2. How do navigation strategies spontaneously arise over the course of exposure to an environment in which spatial memory is tested? Do participants employ one single strategy throughout the task, or does this differ depending on the relationship between goal locations and available cues in the environment, neural activity, and individual differences? How does strategy relate to overall performance? [psychological investigation]

3. How does performance, and strategy (as defined above), during navigation change as a function of genetic risk factors and disease? [cognitive health investigation]

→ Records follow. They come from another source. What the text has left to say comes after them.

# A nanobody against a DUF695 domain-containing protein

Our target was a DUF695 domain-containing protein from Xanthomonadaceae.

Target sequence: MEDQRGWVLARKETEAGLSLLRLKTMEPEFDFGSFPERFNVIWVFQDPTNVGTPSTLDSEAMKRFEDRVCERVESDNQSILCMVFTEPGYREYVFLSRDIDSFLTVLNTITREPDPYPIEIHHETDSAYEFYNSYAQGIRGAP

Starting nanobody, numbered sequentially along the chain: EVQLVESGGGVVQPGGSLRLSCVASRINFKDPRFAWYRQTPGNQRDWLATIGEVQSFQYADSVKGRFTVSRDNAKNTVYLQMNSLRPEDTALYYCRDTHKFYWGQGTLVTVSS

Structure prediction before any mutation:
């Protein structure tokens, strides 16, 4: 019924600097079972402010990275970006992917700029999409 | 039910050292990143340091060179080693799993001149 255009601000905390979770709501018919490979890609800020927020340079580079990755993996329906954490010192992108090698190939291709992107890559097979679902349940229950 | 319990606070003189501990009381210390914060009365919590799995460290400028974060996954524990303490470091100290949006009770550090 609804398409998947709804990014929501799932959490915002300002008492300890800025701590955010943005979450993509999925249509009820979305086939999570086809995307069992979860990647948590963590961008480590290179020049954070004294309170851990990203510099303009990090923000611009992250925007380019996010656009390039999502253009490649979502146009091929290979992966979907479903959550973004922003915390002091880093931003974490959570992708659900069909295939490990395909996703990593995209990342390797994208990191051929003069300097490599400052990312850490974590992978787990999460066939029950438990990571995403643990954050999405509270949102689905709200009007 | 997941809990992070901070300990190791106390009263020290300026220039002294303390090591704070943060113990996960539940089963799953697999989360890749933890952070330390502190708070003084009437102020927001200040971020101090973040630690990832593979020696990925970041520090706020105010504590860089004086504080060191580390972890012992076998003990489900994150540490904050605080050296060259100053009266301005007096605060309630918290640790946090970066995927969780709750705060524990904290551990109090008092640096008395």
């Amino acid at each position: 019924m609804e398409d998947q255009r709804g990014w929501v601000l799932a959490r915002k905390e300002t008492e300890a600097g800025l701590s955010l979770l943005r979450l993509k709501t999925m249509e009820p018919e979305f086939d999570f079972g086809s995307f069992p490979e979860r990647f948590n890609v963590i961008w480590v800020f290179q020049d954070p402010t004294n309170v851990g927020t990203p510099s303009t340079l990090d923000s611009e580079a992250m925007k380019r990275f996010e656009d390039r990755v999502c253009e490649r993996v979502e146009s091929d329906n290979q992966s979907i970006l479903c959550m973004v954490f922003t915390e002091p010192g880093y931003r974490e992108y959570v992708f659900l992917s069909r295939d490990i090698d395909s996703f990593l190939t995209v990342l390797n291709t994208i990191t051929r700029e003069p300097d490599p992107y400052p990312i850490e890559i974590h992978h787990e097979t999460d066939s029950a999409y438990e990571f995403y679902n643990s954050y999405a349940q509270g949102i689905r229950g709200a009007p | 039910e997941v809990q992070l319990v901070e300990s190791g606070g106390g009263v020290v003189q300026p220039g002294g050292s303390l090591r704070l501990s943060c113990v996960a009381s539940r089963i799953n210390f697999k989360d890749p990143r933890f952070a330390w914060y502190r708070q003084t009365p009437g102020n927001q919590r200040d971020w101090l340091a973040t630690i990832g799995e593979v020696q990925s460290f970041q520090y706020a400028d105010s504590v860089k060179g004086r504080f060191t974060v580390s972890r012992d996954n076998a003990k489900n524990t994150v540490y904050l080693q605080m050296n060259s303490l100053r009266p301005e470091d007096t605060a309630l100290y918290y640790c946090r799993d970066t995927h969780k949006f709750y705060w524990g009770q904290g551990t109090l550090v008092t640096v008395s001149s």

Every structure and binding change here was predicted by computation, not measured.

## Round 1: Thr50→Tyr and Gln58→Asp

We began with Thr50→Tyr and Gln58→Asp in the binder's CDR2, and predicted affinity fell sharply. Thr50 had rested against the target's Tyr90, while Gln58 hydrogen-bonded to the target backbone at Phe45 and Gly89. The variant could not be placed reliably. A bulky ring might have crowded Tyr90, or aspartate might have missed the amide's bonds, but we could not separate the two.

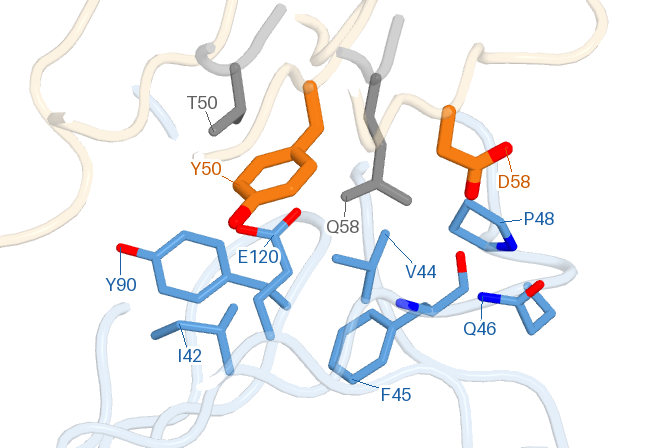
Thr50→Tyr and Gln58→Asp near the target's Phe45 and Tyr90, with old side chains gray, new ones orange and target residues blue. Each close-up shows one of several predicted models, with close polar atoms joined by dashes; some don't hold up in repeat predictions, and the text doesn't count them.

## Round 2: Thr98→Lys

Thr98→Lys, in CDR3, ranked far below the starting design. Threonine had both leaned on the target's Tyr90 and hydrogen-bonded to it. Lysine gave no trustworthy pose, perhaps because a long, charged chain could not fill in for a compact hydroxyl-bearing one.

The results of these analyses are described in section 1.1 below. To summarize, for controls and iEEG participants, recruiting the hippocampus only supports performance when participants use a distinctly hippocampal strategy - i.e. when they move on straight paths, presumably reflecting an allocentric (map-based) strategy. For APOE4 carriers, recruiting the hippocampus (via increased BOLD activity) is always beneficial for performance, regardless of the specific strategy they are using, presumably because it helps them compensate for EC dysfunction.

We also obtained important results in a novel paradigm of conceptual navigation, which are also described in section 1.1. Results from experiments in three complementary studies provide a promising basis for future investigations of grid cell-like representations in this paradigm, since they demonstrate that task-dependent cognitive maps are embedded into stimulus-specific memory traces and are thus functionally relevant. In order to test this, we conducted a follow-up fMRI study of this paradigm (n=46 participants). Similar to our behavioral studies, we found that task-relevant (but not irrelevant) distances during similarity judgments at encoding predicted subsequent recognition memory. We further showed that these distances were reflected by BOLD activity in several visual and prefrontal regions. These preliminary results were presented as a poster at the Cognitive Neuroscience Society Meeting in San Francisco 2023 and are currently further analyzed for publication. A similar paradigm has been established for recordings in epilepsy patients with intracranial EEG electrodes and with microelectrodes.

Next, we will establish a battery of tasks to conduct laminar recordings at 7T and compare grid cell-like representations and activity in other areas including the hippocampus and retrosplenial cortex across paradigms. Afterwards, we will investigate participants between 50-65 years at 7T as well as via tau- and amyloid PET in order to test whether possible alterations of grid cell-like representations, hippocampal activity and the employment of specific navigational strategies reflect early disease stages.